Recorded data
━━━━━━━━━━━━━━━━━━━━
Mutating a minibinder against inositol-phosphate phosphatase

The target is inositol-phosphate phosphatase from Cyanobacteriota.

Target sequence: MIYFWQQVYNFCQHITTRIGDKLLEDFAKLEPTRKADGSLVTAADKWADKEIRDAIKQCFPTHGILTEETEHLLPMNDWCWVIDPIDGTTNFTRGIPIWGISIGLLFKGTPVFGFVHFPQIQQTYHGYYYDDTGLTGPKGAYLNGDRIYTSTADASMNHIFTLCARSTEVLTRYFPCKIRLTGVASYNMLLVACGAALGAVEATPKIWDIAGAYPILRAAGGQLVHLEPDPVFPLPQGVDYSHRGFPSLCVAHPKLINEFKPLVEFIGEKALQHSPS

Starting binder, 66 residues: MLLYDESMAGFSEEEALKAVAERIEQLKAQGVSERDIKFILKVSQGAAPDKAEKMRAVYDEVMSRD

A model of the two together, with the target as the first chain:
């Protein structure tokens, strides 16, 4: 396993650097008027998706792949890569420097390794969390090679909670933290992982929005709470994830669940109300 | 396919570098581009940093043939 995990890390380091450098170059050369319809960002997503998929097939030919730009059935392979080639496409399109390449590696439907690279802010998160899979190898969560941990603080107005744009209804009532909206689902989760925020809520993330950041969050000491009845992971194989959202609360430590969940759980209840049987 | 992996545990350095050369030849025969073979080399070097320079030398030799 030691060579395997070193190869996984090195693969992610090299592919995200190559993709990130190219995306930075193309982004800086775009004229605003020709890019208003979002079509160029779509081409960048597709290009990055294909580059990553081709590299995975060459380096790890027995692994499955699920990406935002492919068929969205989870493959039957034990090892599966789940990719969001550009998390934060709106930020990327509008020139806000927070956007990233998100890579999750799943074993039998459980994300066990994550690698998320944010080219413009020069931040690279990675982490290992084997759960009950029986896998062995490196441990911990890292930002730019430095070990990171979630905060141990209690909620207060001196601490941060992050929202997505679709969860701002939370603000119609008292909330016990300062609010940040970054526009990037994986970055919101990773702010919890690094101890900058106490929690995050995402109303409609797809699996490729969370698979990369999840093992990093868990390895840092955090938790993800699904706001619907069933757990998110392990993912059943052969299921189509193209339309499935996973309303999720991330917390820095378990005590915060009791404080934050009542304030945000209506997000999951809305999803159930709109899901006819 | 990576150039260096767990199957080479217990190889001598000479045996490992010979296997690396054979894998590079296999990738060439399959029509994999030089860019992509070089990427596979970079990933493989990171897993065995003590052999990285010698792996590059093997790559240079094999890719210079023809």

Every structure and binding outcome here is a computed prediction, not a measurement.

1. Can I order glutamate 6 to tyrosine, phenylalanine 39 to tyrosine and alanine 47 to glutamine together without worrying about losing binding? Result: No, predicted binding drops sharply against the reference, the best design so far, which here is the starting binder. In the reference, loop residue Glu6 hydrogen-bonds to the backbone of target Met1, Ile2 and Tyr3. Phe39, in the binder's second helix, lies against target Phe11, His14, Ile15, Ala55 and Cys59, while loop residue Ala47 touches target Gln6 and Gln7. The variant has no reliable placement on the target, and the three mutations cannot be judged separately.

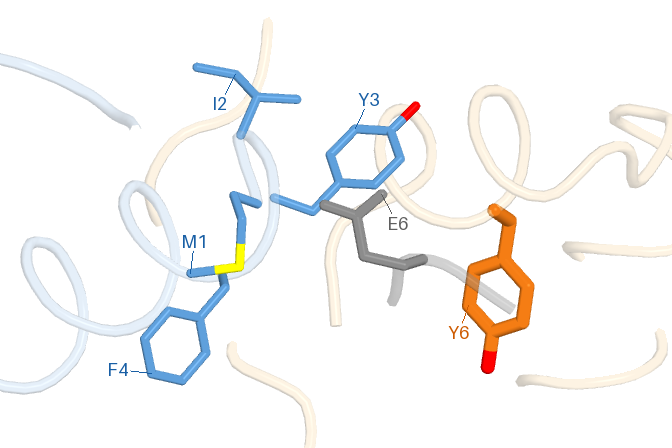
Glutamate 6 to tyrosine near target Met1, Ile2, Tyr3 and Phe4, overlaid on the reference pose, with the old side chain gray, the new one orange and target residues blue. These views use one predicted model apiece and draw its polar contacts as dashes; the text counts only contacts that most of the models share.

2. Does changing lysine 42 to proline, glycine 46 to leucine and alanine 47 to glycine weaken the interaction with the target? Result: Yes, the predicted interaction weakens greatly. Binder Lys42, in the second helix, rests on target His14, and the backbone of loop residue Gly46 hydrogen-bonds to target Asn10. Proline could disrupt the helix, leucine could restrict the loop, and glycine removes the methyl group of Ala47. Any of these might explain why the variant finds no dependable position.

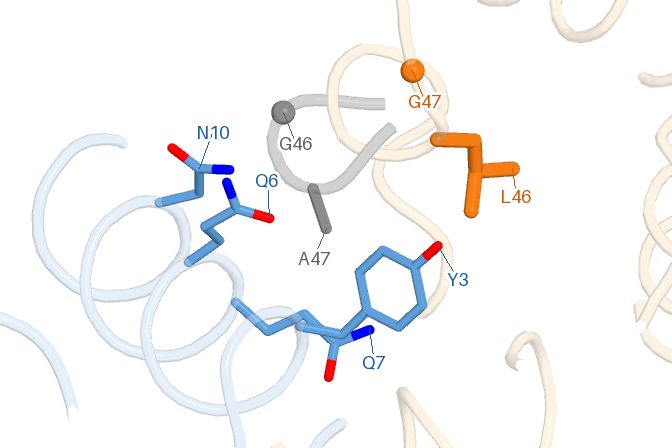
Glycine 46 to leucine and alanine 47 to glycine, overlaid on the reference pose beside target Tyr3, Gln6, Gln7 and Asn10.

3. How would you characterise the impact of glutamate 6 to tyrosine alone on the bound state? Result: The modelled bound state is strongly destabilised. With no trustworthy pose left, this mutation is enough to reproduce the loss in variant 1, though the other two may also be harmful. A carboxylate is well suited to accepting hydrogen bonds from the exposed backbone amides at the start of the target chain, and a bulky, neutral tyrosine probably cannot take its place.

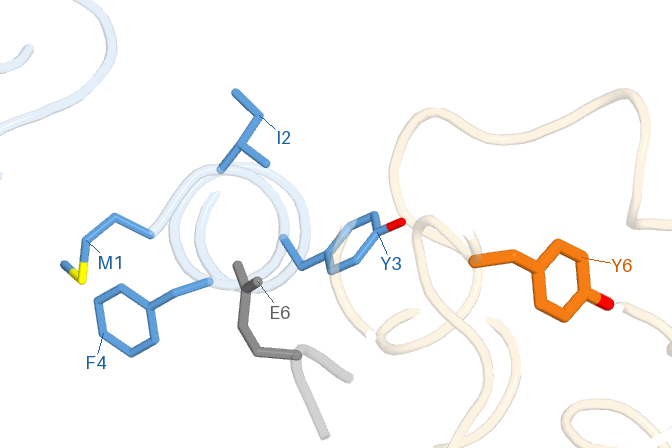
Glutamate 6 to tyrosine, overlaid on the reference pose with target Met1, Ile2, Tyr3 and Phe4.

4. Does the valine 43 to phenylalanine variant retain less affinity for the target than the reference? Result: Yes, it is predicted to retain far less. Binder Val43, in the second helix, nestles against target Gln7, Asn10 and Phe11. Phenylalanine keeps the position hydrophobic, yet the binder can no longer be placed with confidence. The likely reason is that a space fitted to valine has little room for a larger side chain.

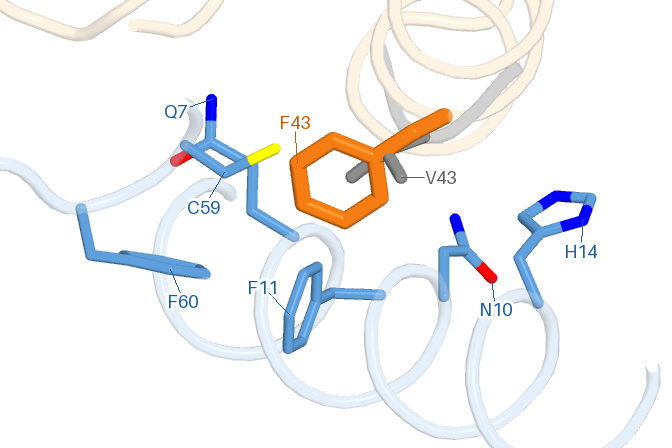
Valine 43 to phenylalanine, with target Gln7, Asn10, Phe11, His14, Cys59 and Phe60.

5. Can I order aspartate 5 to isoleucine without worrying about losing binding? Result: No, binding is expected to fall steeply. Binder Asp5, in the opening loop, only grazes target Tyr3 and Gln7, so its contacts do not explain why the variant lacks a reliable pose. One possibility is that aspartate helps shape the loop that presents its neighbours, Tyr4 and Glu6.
━━━━━━━━━━━━━━━━━━━━
Only the lines from the one with "Glutamate 6 to tyrosine, overlaid" through the final line of the entries belong in the answer, set down exactly, with both ends included and no pictures.

Glutamate 6 to tyrosine, overlaid on the reference pose with target Met1, Ile2, Tyr3 and Phe4.

4. Does the valine 43 to phenylalanine variant retain less affinity for the target than the reference? Result: Yes, it is predicted to retain far less. Binder Val43, in the second helix, nestles against target Gln7, Asn10 and Phe11. Phenylalanine keeps the position hydrophobic, yet the binder can no longer be placed with confidence. The likely reason is that a space fitted to valine has little room for a larger side chain.

Valine 43 to phenylalanine, with target Gln7, Asn10, Phe11, His14, Cys59 and Phe60.

5. Can I order aspartate 5 to isoleucine without worrying about losing binding? Result: No, binding is expected to fall steeply. Binder Asp5, in the opening loop, only grazes target Tyr3 and Gln7, so its contacts do not explain why the variant lacks a reliable pose. One possibility is that aspartate helps shape the loop that presents its neighbours, Tyr4 and Glu6.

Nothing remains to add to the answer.